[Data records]
□ □ □ □ □
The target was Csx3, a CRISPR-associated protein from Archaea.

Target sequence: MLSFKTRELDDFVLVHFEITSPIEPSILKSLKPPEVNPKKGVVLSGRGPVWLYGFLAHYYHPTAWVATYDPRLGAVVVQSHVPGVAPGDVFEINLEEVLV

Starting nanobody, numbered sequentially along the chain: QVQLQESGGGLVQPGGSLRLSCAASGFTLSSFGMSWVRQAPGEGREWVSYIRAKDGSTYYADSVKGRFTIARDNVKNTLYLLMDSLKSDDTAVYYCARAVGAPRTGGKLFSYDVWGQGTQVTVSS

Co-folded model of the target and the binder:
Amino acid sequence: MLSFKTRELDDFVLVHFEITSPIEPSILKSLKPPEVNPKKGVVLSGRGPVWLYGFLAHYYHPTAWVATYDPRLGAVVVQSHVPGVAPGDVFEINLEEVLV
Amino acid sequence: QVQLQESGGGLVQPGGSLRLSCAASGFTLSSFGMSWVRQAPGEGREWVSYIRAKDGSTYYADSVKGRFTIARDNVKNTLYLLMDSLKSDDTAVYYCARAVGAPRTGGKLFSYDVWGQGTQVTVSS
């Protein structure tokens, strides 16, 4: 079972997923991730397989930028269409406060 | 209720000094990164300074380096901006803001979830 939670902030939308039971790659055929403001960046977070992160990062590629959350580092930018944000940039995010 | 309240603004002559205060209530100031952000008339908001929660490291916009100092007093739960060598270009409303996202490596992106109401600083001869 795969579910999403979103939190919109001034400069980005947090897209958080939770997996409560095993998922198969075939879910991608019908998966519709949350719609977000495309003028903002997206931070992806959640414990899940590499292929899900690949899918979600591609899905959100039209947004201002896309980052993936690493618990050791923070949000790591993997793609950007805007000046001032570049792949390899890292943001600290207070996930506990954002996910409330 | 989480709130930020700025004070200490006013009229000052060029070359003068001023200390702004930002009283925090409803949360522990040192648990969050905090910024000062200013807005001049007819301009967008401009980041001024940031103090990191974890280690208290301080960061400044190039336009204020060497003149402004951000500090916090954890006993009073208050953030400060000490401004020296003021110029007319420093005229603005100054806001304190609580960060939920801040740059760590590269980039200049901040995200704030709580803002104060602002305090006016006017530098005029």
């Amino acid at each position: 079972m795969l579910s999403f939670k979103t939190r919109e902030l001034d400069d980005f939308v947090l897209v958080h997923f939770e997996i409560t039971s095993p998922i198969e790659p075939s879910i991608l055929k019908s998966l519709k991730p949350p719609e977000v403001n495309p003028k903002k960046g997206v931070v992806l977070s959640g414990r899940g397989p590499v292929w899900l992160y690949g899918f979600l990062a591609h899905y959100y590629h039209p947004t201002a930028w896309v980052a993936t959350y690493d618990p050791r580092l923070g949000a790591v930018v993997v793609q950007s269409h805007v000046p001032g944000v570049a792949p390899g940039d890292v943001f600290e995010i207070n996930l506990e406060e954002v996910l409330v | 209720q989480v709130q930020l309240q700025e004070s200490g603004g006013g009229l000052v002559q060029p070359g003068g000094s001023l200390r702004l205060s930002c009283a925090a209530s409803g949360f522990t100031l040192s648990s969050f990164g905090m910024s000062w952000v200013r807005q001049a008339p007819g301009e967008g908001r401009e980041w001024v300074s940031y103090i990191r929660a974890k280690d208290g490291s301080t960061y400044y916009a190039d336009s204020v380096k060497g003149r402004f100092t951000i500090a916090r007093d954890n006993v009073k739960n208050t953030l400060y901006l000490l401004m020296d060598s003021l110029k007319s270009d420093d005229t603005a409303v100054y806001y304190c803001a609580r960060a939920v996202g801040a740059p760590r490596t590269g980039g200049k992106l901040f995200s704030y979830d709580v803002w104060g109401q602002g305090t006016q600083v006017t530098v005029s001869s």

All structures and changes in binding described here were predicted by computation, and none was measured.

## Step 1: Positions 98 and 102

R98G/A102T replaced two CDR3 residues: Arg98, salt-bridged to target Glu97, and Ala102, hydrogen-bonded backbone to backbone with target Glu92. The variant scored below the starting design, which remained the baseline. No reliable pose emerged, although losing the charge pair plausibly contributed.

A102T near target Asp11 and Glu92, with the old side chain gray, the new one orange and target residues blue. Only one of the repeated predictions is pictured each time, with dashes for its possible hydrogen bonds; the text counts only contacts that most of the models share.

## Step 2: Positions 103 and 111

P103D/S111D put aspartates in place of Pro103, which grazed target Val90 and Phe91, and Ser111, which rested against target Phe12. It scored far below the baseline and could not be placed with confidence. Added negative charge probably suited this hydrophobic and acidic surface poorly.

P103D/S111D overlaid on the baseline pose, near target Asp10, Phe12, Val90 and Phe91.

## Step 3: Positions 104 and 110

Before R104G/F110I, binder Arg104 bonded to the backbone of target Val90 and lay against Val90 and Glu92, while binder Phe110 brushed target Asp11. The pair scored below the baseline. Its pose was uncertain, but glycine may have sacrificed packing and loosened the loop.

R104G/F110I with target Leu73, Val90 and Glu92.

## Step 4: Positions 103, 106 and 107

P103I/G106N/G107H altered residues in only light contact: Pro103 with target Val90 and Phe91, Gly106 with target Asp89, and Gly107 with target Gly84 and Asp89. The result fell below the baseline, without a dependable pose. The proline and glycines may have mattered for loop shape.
□ □ □ □ □
▶ [TRY IT] Each record above, in full: retype it verbatim.

▶ [ANSWER TO THIS EXERCISE]
The target was Csx3, a CRISPR-associated protein from Archaea.

Target sequence: MLSFKTRELDDFVLVHFEITSPIEPSILKSLKPPEVNPKKGVVLSGRGPVWLYGFLAHYYHPTAWVATYDPRLGAVVVQSHVPGVAPGDVFEINLEEVLV

Starting nanobody, numbered sequentially along the chain: QVQLQESGGGLVQPGGSLRLSCAASGFTLSSFGMSWVRQAPGEGREWVSYIRAKDGSTYYADSVKGRFTIARDNVKNTLYLLMDSLKSDDTAVYYCARAVGAPRTGGKLFSYDVWGQGTQVTVSS

Co-folded model of the target and the binder:
Amino acid sequence: MLSFKTRELDDFVLVHFEITSPIEPSILKSLKPPEVNPKKGVVLSGRGPVWLYGFLAHYYHPTAWVATYDPRLGAVVVQSHVPGVAPGDVFEINLEEVLV
Amino acid sequence: QVQLQESGGGLVQPGGSLRLSCAASGFTLSSFGMSWVRQAPGEGREWVSYIRAKDGSTYYADSVKGRFTIARDNVKNTLYLLMDSLKSDDTAVYYCARAVGAPRTGGKLFSYDVWGQGTQVTVSS
């Protein structure tokens, strides 16, 4: 079972997923991730397989930028269409406060 | 209720000094990164300074380096901006803001979830 939670902030939308039971790659055929403001960046977070992160990062590629959350580092930018944000940039995010 | 309240603004002559205060209530100031952000008339908001929660490291916009100092007093739960060598270009409303996202490596992106109401600083001869 795969579910999403979103939190919109001034400069980005947090897209958080939770997996409560095993998922198969075939879910991608019908998966519709949350719609977000495309003028903002997206931070992806959640414990899940590499292929899900690949899918979600591609899905959100039209947004201002896309980052993936690493618990050791923070949000790591993997793609950007805007000046001032570049792949390899890292943001600290207070996930506990954002996910409330 | 989480709130930020700025004070200490006013009229000052060029070359003068001023200390702004930002009283925090409803949360522990040192648990969050905090910024000062200013807005001049007819301009967008401009980041001024940031103090990191974890280690208290301080960061400044190039336009204020060497003149402004951000500090916090954890006993009073208050953030400060000490401004020296003021110029007319420093005229603005100054806001304190609580960060939920801040740059760590590269980039200049901040995200704030709580803002104060602002305090006016006017530098005029």
């Amino acid at each position: 079972m795969l579910s999403f939670k979103t939190r919109e902030l001034d400069d980005f939308v947090l897209v958080h997923f939770e997996i409560t039971s095993p998922i198969e790659p075939s879910i991608l055929k019908s998966l519709k991730p949350p719609e977000v403001n495309p003028k903002k960046g997206v931070v992806l977070s959640g414990r899940g397989p590499v292929w899900l992160y690949g899918f979600l990062a591609h899905y959100y590629h039209p947004t201002a930028w896309v980052a993936t959350y690493d618990p050791r580092l923070g949000a790591v930018v993997v793609q950007s269409h805007v000046p001032g944000v570049a792949p390899g940039d890292v943001f600290e995010i207070n996930l506990e406060e954002v996910l409330v | 209720q989480v709130q930020l309240q700025e004070s200490g603004g006013g009229l000052v002559q060029p070359g003068g000094s001023l200390r702004l205060s930002c009283a925090a209530s409803g949360f522990t100031l040192s648990s969050f990164g905090m910024s000062w952000v200013r807005q001049a008339p007819g301009e967008g908001r401009e980041w001024v300074s940031y103090i990191r929660a974890k280690d208290g490291s301080t960061y400044y916009a190039d336009s204020v380096k060497g003149r402004f100092t951000i500090a916090r007093d954890n006993v009073k739960n208050t953030l400060y901006l000490l401004m020296d060598s003021l110029k007319s270009d420093d005229t603005a409303v100054y806001y304190c803001a609580r960060a939920v996202g801040a740059p760590r490596t590269g980039g200049k992106l901040f995200s704030y979830d709580v803002w104060g109401q602002g305090t006016q600083v006017t530098v005029s001869s």

All structures and changes in binding described here were predicted by computation, and none was measured.

## Step 1: Positions 98 and 102

R98G/A102T replaced two CDR3 residues: Arg98, salt-bridged to target Glu97, and Ala102, hydrogen-bonded backbone to backbone with target Glu92. The variant scored below the starting design, which remained the baseline. No reliable pose emerged, although losing the charge pair plausibly contributed.

A102T near target Asp11 and Glu92, with the old side chain gray, the new one orange and target residues blue. Only one of the repeated predictions is pictured each time, with dashes for its possible hydrogen bonds; the text counts only contacts that most of the models share.

## Step 2: Positions 103 and 111

P103D/S111D put aspartates in place of Pro103, which grazed target Val90 and Phe91, and Ser111, which rested against target Phe12. It scored far below the baseline and could not be placed with confidence. Added negative charge probably suited this hydrophobic and acidic surface poorly.

P103D/S111D overlaid on the baseline pose, near target Asp10, Phe12, Val90 and Phe91.

## Step 3: Positions 104 and 110

Before R104G/F110I, binder Arg104 bonded to the backbone of target Val90 and lay against Val90 and Glu92, while binder Phe110 brushed target Asp11. The pair scored below the baseline. Its pose was uncertain, but glycine may have sacrificed packing and loosened the loop.

R104G/F110I with target Leu73, Val90 and Glu92.

## Step 4: Positions 103, 106 and 107

P103I/G106N/G107H altered residues in only light contact: Pro103 with target Val90 and Phe91, Gly106 with target Asp89, and Gly107 with target Gly84 and Asp89. The result fell below the baseline, without a dependable pose. The proline and glycines may have mattered for loop shape.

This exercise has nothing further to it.